**Work instruction:**
Copy exactly the lines of the material below that run from the one containing "R52I near the target's D5, D61 and E63." through the one containing "E24Y was, to". Copy no other lines.

**Source records:**
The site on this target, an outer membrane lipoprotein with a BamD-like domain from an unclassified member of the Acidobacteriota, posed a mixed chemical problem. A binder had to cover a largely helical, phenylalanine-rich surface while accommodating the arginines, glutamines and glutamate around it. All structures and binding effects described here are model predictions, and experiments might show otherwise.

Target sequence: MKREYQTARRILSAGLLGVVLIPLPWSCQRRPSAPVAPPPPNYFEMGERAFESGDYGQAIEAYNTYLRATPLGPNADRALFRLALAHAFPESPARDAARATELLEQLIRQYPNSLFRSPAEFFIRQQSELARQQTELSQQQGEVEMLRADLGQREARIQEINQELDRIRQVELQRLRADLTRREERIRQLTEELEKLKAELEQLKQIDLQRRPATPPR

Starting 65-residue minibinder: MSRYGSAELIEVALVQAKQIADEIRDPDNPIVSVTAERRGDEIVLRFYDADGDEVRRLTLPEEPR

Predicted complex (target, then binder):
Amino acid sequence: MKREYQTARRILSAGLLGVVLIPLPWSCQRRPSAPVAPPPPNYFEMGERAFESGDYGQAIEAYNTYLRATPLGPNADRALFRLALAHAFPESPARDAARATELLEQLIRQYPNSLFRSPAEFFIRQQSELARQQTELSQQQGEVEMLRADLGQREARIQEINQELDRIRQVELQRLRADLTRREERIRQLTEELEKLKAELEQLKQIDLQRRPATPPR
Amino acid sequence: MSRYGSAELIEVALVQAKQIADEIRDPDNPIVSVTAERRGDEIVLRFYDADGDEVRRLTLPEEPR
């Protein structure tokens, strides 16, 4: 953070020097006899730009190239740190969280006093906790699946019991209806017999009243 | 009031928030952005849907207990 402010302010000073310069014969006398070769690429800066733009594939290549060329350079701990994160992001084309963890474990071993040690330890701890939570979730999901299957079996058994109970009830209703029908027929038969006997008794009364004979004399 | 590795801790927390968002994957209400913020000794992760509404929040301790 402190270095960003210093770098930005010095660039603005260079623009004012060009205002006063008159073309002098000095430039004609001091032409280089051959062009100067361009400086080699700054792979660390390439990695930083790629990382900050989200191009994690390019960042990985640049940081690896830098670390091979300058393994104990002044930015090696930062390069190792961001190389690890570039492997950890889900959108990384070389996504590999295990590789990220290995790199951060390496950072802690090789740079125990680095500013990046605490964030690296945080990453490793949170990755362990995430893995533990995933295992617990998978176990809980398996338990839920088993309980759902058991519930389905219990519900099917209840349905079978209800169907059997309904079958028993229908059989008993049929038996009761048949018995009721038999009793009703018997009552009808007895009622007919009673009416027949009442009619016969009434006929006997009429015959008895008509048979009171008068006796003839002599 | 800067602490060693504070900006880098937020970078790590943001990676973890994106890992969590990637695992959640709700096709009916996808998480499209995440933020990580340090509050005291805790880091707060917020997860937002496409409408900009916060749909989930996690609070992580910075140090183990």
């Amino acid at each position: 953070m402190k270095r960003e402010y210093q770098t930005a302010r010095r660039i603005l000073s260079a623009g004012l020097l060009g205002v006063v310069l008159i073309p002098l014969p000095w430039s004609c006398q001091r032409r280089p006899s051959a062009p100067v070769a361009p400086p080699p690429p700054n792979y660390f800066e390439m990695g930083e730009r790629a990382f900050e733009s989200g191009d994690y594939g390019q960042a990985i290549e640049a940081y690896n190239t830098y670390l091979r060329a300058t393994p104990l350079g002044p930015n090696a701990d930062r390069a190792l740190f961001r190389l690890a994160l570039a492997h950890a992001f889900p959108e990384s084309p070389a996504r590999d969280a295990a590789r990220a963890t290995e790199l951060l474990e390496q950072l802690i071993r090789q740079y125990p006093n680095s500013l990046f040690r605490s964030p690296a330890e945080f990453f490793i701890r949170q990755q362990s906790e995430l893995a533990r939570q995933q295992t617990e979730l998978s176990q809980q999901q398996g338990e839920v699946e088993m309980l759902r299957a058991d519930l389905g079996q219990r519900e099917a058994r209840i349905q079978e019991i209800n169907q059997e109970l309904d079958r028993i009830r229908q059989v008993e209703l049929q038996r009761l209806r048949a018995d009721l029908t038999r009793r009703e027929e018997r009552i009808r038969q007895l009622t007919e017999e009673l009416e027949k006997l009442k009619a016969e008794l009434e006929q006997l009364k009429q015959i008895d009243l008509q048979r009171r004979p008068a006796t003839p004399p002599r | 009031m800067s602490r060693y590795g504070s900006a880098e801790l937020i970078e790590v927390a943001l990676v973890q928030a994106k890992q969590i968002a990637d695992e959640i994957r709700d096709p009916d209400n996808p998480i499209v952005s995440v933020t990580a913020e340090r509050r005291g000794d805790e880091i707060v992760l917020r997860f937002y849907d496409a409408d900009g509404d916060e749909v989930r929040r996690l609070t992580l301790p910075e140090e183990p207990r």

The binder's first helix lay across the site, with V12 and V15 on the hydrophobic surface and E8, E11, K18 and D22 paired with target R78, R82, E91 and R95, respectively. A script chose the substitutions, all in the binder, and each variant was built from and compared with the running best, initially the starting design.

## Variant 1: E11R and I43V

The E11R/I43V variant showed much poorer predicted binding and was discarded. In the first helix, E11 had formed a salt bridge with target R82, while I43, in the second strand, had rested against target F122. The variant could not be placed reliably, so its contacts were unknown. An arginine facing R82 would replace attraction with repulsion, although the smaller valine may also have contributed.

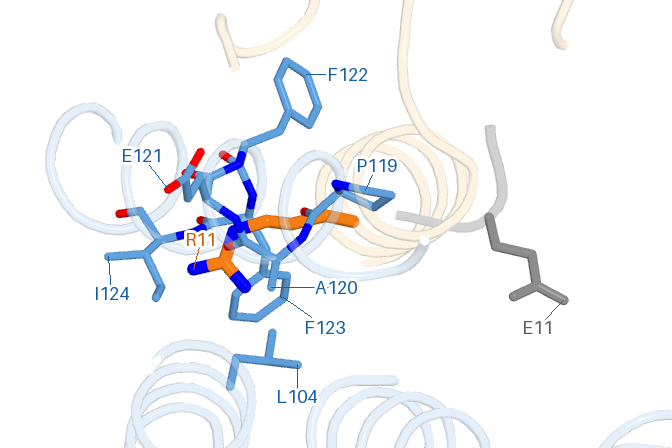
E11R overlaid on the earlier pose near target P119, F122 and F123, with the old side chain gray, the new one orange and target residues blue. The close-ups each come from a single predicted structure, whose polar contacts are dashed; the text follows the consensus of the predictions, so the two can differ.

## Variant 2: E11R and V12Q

---

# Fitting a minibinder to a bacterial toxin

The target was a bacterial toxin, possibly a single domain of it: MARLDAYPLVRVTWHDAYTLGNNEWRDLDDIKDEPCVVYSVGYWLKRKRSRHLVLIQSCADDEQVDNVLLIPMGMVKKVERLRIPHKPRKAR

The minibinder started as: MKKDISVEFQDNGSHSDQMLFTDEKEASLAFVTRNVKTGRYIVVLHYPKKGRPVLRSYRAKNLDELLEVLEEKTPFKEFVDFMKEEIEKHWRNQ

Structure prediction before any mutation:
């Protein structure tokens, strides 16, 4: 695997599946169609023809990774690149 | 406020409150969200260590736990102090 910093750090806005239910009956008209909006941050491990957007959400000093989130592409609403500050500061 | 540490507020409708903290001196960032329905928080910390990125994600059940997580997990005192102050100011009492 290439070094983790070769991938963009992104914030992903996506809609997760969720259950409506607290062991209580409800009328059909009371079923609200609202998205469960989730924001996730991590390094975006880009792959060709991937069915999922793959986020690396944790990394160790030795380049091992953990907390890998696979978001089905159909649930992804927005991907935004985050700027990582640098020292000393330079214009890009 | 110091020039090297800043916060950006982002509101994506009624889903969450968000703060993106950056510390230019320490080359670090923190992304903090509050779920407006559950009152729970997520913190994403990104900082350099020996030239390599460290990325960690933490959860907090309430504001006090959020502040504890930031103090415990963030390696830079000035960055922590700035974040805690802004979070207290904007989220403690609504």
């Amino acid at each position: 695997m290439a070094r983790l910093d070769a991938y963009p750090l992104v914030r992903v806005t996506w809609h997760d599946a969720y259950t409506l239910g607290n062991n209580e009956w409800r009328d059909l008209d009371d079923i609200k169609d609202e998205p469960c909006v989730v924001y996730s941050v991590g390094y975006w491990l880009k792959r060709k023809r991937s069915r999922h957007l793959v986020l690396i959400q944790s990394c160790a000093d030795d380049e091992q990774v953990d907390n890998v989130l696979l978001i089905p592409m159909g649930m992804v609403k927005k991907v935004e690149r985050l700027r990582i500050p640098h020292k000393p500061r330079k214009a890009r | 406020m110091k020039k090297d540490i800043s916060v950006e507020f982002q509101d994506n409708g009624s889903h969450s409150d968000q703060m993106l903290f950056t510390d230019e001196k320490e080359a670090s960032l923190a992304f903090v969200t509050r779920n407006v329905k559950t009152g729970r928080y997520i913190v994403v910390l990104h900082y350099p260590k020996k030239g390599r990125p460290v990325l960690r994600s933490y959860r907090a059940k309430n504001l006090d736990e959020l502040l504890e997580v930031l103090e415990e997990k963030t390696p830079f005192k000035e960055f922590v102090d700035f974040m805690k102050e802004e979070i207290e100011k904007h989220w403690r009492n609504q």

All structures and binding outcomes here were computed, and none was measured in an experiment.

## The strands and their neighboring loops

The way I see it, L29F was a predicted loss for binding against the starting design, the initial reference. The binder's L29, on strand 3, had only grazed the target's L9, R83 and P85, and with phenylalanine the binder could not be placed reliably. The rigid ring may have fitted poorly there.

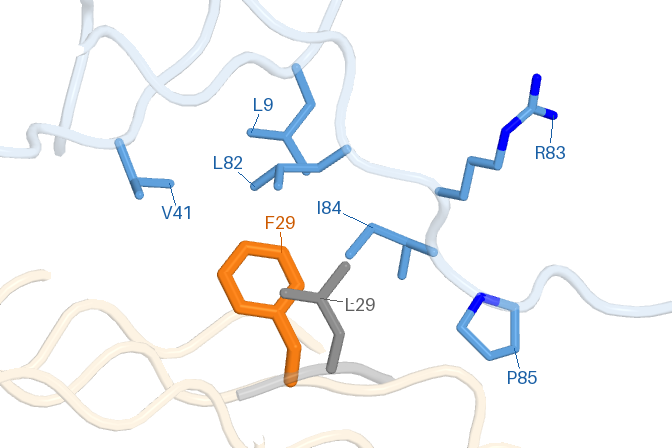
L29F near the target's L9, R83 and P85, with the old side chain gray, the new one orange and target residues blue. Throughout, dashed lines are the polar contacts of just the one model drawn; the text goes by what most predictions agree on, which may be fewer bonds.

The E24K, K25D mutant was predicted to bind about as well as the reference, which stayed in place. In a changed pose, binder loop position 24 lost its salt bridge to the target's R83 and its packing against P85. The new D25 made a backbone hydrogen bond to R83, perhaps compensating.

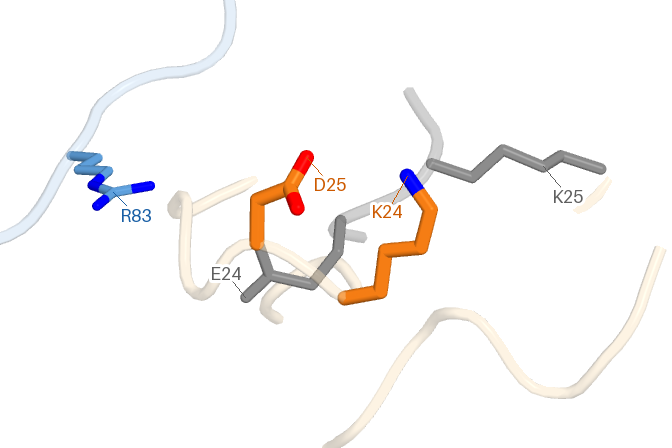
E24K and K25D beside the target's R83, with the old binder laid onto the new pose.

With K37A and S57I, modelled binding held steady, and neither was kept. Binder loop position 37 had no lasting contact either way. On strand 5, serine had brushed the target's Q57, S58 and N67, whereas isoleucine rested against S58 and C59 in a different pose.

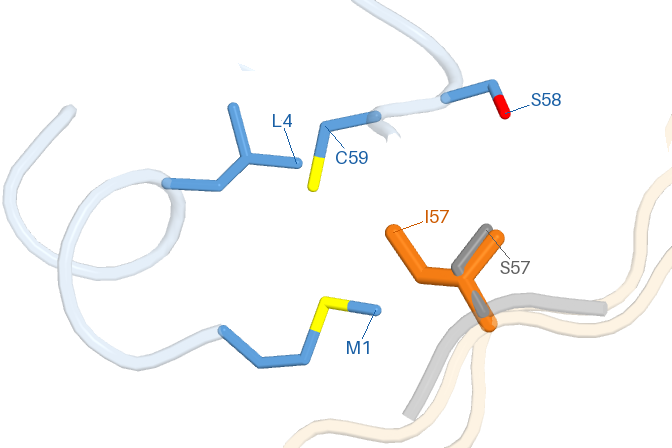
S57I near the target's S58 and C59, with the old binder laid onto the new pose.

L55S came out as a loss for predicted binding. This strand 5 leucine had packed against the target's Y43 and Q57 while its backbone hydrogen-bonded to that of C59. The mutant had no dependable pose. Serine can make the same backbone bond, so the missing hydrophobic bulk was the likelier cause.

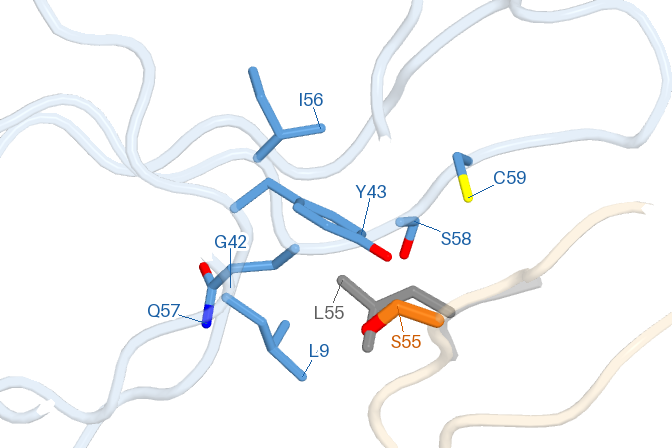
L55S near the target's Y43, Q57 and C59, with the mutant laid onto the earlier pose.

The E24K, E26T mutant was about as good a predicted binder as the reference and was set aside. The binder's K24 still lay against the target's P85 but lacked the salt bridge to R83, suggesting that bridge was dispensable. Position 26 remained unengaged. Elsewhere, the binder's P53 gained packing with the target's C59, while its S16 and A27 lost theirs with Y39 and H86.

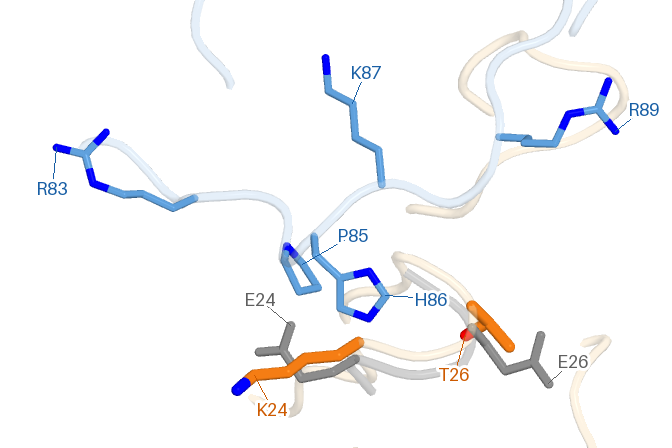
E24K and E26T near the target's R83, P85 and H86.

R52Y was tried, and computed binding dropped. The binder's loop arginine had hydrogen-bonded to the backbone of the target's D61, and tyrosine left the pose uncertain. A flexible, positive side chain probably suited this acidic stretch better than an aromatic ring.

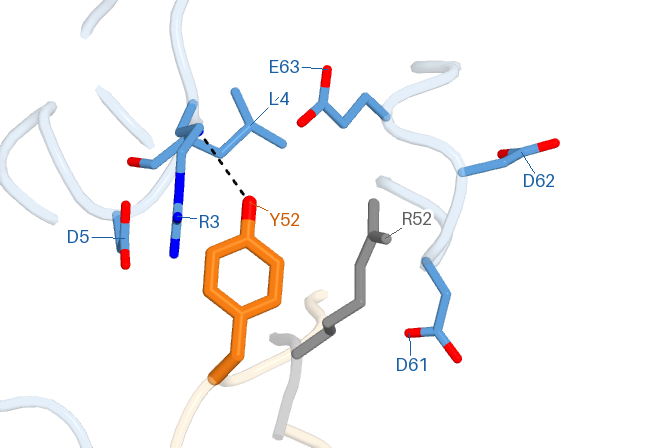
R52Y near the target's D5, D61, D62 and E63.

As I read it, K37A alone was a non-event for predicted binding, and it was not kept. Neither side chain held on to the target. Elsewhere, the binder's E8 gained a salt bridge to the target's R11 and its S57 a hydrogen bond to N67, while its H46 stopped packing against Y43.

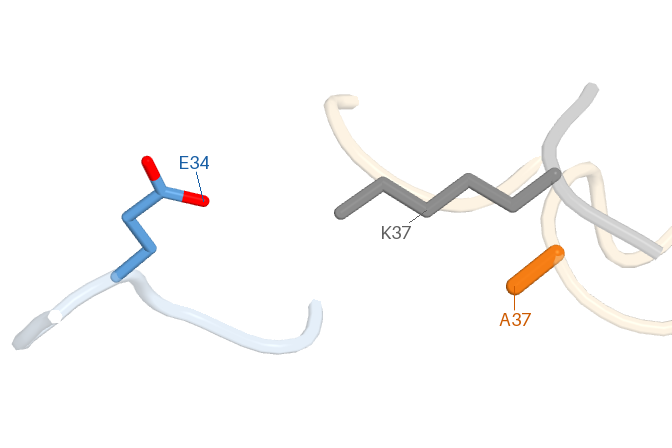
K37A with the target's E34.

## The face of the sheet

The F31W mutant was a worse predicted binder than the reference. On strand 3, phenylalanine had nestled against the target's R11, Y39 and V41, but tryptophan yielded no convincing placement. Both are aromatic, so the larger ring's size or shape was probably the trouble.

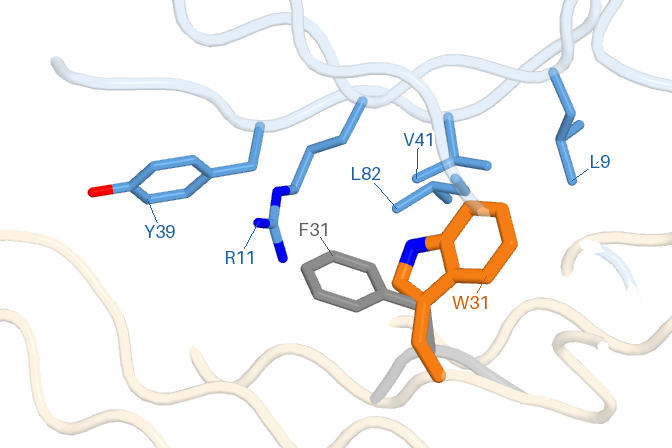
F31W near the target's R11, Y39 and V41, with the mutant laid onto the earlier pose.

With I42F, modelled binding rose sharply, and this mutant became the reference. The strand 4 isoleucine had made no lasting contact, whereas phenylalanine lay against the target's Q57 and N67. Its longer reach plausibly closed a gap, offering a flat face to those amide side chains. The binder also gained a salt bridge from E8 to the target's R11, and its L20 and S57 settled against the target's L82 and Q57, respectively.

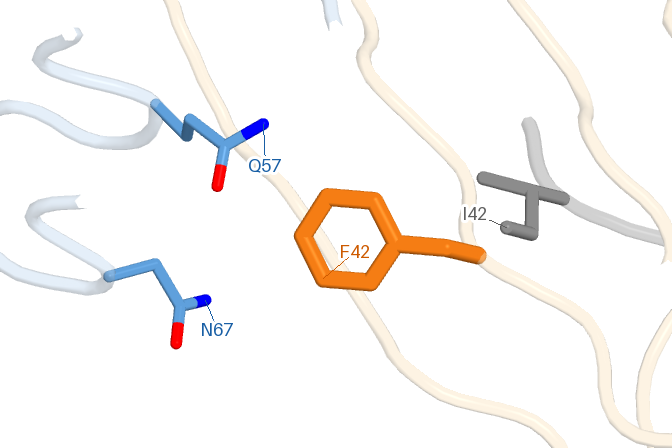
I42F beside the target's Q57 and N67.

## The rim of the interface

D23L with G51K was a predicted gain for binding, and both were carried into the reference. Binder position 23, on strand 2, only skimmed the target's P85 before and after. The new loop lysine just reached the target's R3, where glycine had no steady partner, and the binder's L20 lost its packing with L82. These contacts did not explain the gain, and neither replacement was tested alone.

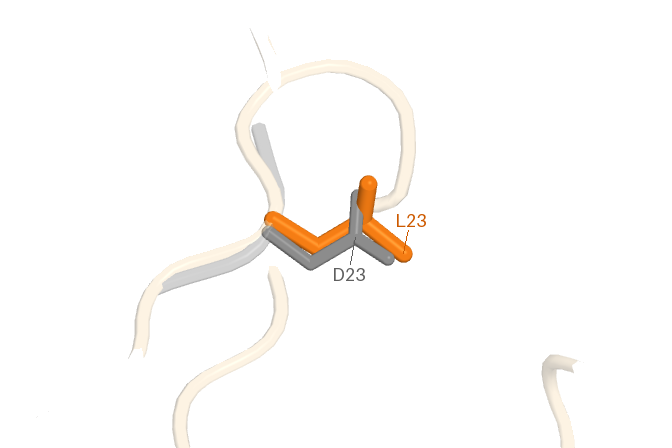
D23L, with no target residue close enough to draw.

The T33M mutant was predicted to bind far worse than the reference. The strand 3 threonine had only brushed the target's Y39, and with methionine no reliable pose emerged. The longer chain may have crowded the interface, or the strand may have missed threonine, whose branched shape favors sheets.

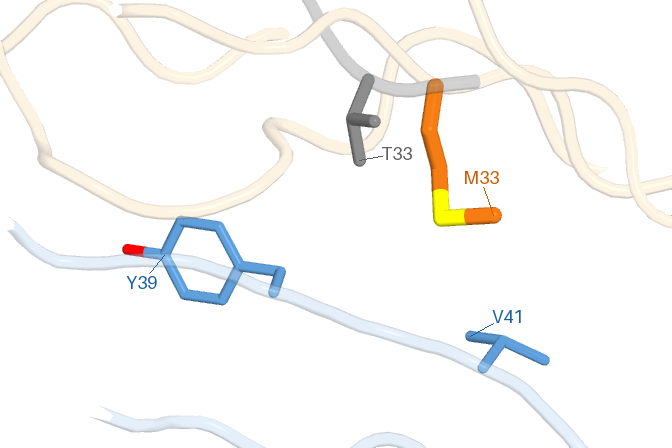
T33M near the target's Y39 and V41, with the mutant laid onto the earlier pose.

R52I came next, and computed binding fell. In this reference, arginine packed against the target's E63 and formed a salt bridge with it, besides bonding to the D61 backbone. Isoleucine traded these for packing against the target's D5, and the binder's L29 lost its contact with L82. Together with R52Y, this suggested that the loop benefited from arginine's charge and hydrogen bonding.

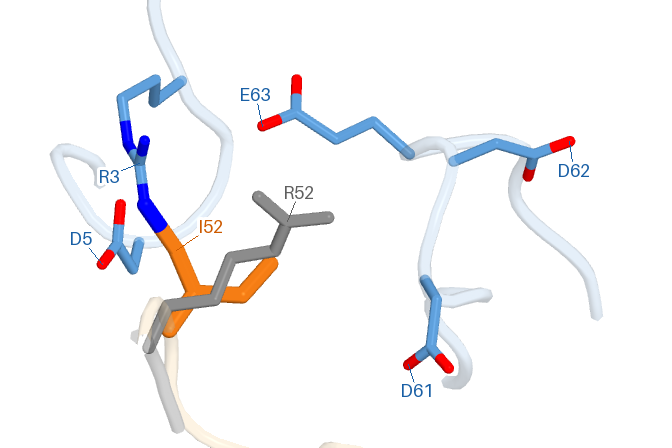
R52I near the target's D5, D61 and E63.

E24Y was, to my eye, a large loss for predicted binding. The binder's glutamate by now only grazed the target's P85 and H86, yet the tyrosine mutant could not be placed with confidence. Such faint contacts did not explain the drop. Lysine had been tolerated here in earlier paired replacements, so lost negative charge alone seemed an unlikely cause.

--

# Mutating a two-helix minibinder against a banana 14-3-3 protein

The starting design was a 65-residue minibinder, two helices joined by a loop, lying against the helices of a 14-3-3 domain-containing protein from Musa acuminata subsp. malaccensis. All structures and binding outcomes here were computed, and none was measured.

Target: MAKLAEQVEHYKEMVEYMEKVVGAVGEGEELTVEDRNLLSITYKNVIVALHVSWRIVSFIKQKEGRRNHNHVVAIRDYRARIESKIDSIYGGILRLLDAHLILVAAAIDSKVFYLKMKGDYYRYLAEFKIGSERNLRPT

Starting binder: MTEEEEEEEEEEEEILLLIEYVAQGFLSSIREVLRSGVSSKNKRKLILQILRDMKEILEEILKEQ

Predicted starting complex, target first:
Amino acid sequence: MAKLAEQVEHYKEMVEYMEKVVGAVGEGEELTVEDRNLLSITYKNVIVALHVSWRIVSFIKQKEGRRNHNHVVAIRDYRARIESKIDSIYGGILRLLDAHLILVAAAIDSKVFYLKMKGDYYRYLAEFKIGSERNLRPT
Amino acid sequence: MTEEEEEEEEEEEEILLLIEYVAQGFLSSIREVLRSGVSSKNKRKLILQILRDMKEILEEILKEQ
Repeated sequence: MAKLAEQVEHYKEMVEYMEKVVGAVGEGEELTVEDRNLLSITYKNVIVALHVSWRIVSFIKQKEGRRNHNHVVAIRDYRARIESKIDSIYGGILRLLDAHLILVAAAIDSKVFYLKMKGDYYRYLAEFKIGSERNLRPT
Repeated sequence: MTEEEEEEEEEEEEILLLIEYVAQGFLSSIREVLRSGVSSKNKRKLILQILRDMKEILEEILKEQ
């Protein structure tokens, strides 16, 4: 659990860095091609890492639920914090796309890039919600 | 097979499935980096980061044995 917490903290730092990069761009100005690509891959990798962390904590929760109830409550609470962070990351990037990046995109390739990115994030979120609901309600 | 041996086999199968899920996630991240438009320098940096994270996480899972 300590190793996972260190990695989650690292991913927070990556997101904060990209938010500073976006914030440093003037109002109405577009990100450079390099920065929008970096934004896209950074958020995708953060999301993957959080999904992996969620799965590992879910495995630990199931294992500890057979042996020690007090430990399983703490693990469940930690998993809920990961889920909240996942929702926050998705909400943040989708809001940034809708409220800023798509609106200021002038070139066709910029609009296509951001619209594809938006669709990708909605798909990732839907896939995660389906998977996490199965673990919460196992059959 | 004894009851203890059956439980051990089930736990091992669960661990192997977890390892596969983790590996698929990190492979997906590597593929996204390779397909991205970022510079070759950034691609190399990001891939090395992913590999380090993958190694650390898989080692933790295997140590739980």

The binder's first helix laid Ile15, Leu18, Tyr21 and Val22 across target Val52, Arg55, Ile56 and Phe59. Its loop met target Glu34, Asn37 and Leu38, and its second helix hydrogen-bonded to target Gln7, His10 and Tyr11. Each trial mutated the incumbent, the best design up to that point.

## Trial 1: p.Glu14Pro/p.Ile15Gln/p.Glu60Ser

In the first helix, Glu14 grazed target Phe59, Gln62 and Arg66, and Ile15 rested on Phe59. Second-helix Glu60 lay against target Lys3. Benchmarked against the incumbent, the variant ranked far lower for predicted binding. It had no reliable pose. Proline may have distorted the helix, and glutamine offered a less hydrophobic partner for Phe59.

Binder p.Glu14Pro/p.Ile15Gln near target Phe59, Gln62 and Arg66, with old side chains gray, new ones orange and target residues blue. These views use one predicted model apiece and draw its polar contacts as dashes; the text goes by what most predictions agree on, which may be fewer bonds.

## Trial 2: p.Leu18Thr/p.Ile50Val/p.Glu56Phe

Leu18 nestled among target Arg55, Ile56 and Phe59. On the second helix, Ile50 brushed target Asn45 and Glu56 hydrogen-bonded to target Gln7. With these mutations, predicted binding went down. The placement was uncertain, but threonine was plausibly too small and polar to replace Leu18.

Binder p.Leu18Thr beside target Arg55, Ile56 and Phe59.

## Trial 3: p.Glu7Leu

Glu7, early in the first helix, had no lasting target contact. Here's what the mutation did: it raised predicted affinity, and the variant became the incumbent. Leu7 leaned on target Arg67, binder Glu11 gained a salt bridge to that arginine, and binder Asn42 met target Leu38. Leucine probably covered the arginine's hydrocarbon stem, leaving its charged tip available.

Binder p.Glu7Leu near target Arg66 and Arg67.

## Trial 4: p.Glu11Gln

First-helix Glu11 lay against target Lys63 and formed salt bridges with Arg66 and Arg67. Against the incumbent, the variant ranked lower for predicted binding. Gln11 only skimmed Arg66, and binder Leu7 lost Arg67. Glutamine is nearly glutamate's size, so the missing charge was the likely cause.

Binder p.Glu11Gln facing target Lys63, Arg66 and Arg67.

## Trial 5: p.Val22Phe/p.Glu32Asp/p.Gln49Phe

**Answer to this task:**
R52I near the target's D5, D61 and E63.

E24Y was, to my eye, a large loss for predicted binding. The binder's glutamate by now only grazed the target's P85 and H86, yet the tyrosine mutant could not be placed with confidence. Such faint contacts did not explain the drop. Lysine had been tolerated here in earlier paired replacements, so lost negative charge alone seemed an unlikely cause.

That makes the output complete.